Some white students found their black classmates hip, admiring their disobedience as well as their dog-eared copies of black literature and the flashy dashiki that Thomas draped over his suit and tie. Others were perplexed. What exactly were they reading? Why the big hair and the colorful clothes? What were they trying to prove?
What they couldn't have realized was that this was only the beginning. Thomas and Moore began dabbling in Black Panther meetings and took their new status as conscious black men so seriously they began carrying briefcases to school.
Amid nights cramming for math tests, Moore, March and Thomas plotted to start a black student union at Loyola, demanding black faculty and black studies courses. The school responded by agreeing to their requests. By senior year, Foreman had become so popular - a bridge between the black and white students - he was elected president of the student government association.
The four students' awakening was not unique. In Baltimore and nationwide, some called the movement black power, a new, louder brand of black militancy. But for these students and many others, it was simply a time of discovery.
"It wasn't like the whole city of Baltimore exploded with it, but consciousness took place in subtle ways," said Paul Coates, a former Black Panther who founded Black Classic Press, a Baltimore publishing company. "There was a community of people who were looking for ways to latch onto and identify with what it meant to be black."
Their coming-of-age discoveries at Loyola influenced their life decisions.
March, as head of his family's funeral home, chose not to move the headquarters of the business to Baltimore County, as so many city companies and residents had done.
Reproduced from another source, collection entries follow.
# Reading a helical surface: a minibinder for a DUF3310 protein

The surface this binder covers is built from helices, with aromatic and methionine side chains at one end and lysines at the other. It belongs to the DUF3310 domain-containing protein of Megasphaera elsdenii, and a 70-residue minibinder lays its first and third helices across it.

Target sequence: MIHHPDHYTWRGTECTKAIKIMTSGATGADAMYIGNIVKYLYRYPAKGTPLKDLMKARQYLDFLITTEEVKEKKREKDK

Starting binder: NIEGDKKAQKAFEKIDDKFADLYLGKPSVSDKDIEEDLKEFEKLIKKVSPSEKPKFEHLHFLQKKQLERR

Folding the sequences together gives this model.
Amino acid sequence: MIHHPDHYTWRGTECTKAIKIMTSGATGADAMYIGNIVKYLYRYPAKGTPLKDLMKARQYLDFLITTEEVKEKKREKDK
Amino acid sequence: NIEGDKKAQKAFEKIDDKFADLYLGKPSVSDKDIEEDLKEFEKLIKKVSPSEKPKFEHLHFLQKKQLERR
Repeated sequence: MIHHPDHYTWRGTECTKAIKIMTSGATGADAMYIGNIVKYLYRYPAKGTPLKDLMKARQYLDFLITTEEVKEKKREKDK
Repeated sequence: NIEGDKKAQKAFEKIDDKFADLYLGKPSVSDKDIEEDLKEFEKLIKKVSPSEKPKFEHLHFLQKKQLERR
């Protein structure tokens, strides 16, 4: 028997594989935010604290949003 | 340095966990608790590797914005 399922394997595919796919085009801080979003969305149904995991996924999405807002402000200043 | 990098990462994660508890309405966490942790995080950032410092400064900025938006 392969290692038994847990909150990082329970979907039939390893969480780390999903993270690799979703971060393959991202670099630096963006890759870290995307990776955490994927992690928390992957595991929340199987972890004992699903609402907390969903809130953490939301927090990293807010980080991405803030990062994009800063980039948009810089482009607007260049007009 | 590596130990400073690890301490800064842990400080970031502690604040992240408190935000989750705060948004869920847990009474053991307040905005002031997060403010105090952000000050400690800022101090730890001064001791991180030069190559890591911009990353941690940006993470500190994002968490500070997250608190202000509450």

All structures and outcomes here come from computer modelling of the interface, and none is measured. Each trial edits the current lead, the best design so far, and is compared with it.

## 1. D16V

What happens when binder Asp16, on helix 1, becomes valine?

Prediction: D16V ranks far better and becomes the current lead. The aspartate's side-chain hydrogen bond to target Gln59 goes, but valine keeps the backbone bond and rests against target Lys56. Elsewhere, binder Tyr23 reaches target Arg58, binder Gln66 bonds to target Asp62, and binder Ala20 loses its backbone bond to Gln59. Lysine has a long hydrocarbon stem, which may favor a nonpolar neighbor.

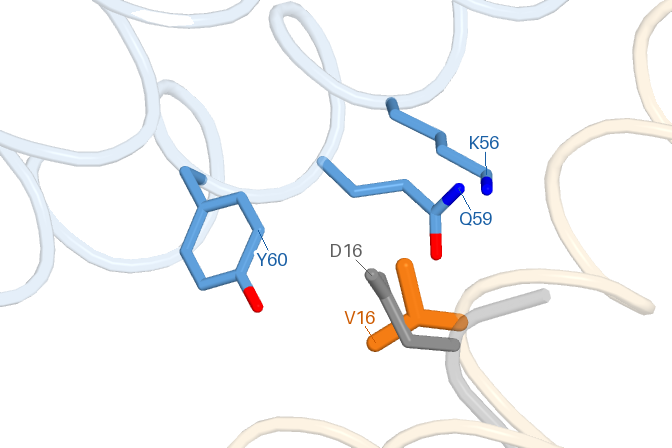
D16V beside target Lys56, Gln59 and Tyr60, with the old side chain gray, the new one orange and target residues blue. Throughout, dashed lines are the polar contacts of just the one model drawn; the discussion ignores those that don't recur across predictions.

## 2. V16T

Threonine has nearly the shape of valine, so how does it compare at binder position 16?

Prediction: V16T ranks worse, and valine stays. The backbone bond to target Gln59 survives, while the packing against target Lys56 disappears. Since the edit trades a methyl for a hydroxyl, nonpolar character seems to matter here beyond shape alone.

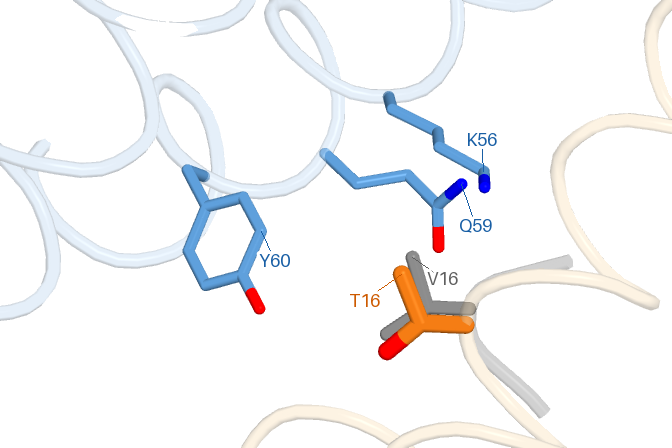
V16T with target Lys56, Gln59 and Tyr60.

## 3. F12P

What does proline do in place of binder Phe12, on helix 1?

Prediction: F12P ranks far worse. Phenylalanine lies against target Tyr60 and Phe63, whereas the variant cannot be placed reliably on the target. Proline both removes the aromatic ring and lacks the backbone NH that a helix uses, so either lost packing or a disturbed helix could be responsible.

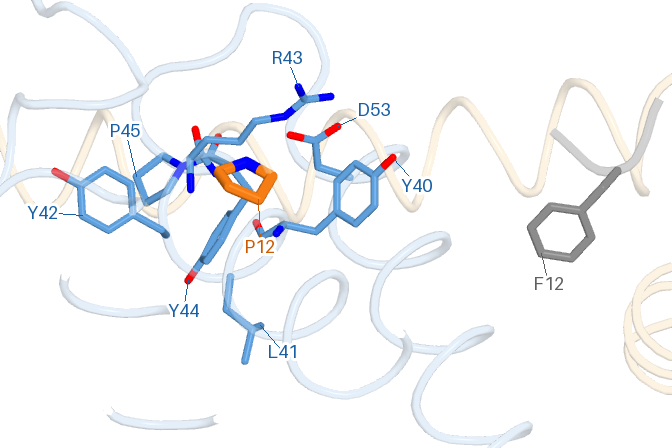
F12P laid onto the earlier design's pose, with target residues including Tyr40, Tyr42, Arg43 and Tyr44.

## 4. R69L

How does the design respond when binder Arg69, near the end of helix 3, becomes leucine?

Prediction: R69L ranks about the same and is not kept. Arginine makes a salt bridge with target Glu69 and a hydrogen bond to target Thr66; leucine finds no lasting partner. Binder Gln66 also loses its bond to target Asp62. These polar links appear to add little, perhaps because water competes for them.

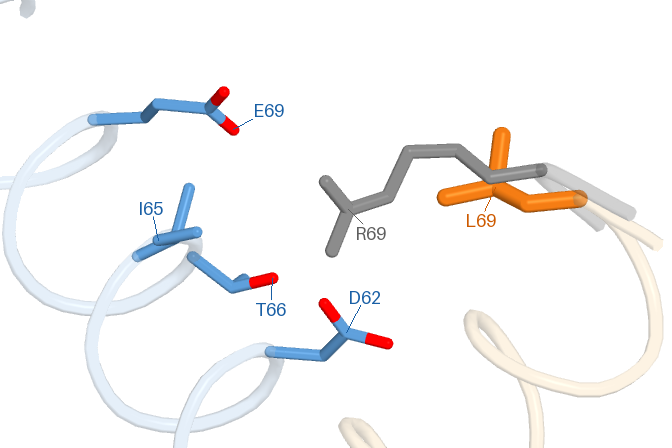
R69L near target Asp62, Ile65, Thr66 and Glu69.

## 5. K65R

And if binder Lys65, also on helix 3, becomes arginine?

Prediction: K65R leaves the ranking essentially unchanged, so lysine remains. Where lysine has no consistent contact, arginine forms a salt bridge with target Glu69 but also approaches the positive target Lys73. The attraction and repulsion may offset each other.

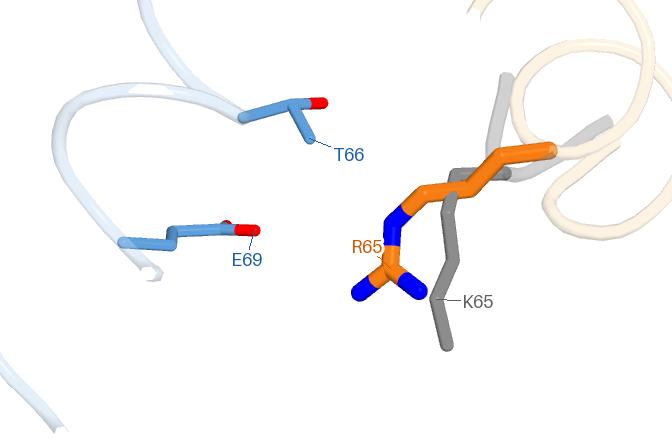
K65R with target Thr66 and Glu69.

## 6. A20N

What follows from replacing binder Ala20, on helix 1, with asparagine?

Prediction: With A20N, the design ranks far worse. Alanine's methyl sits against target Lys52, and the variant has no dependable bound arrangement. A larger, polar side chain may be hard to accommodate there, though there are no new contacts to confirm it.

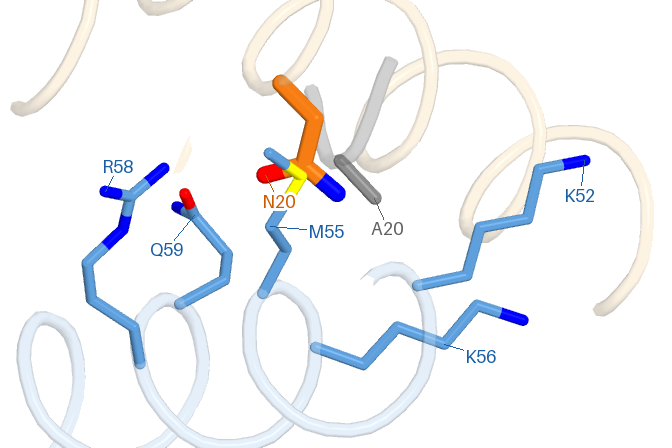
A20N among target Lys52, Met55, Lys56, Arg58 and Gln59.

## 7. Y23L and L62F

He felt the only way to help sustain East North Avenue was to stay.
This choice has meant facing the grim reality of burying black victims of the violence that permeates some city neighborhoods. King would be heartbroken.
Moore, after graduating from the Johns Hopkins University, returned to Loyola for two years as a rule-bending teacher. Later, he battled poverty through various agencies, ultimately settling into his post at St. Frances Academy in East Baltimore. Every year on the King holiday, he holds a job fair dedicated to the civil rights leader's anti-poverty legacy.
Foreman left Baltimore. In academia, he avoided studying race and urban issues, fearful of being pigeonholed.
He became an expert on government policy and environmental justice, only recently returning in part to the topics that riveted him 40 years ago.
Every so often he descends to his basement and pulls from a shelf his high school yearbook. Leafing beyond the formal portraits of earnest young men in bow ties, he focuses on a single image: the foursome, clad in jeans and T-shirts and proud Afros, striking bold poses before a burned-out East Baltimore rowhouse.
For March, the photograph was a statement: This is my life.
Moore says he was declaring a commitment to fighting injustice. For Foreman, the photo was a way to show his connection to those less fortunate. Even today, he realizes how privileged his Loyola days were. Without them, his life could have taken a bleak turn.
Grounded in their rebel stance, the teens were asserting a new conviction about their identity as black men. At that moment, they weren't sure where it would take them.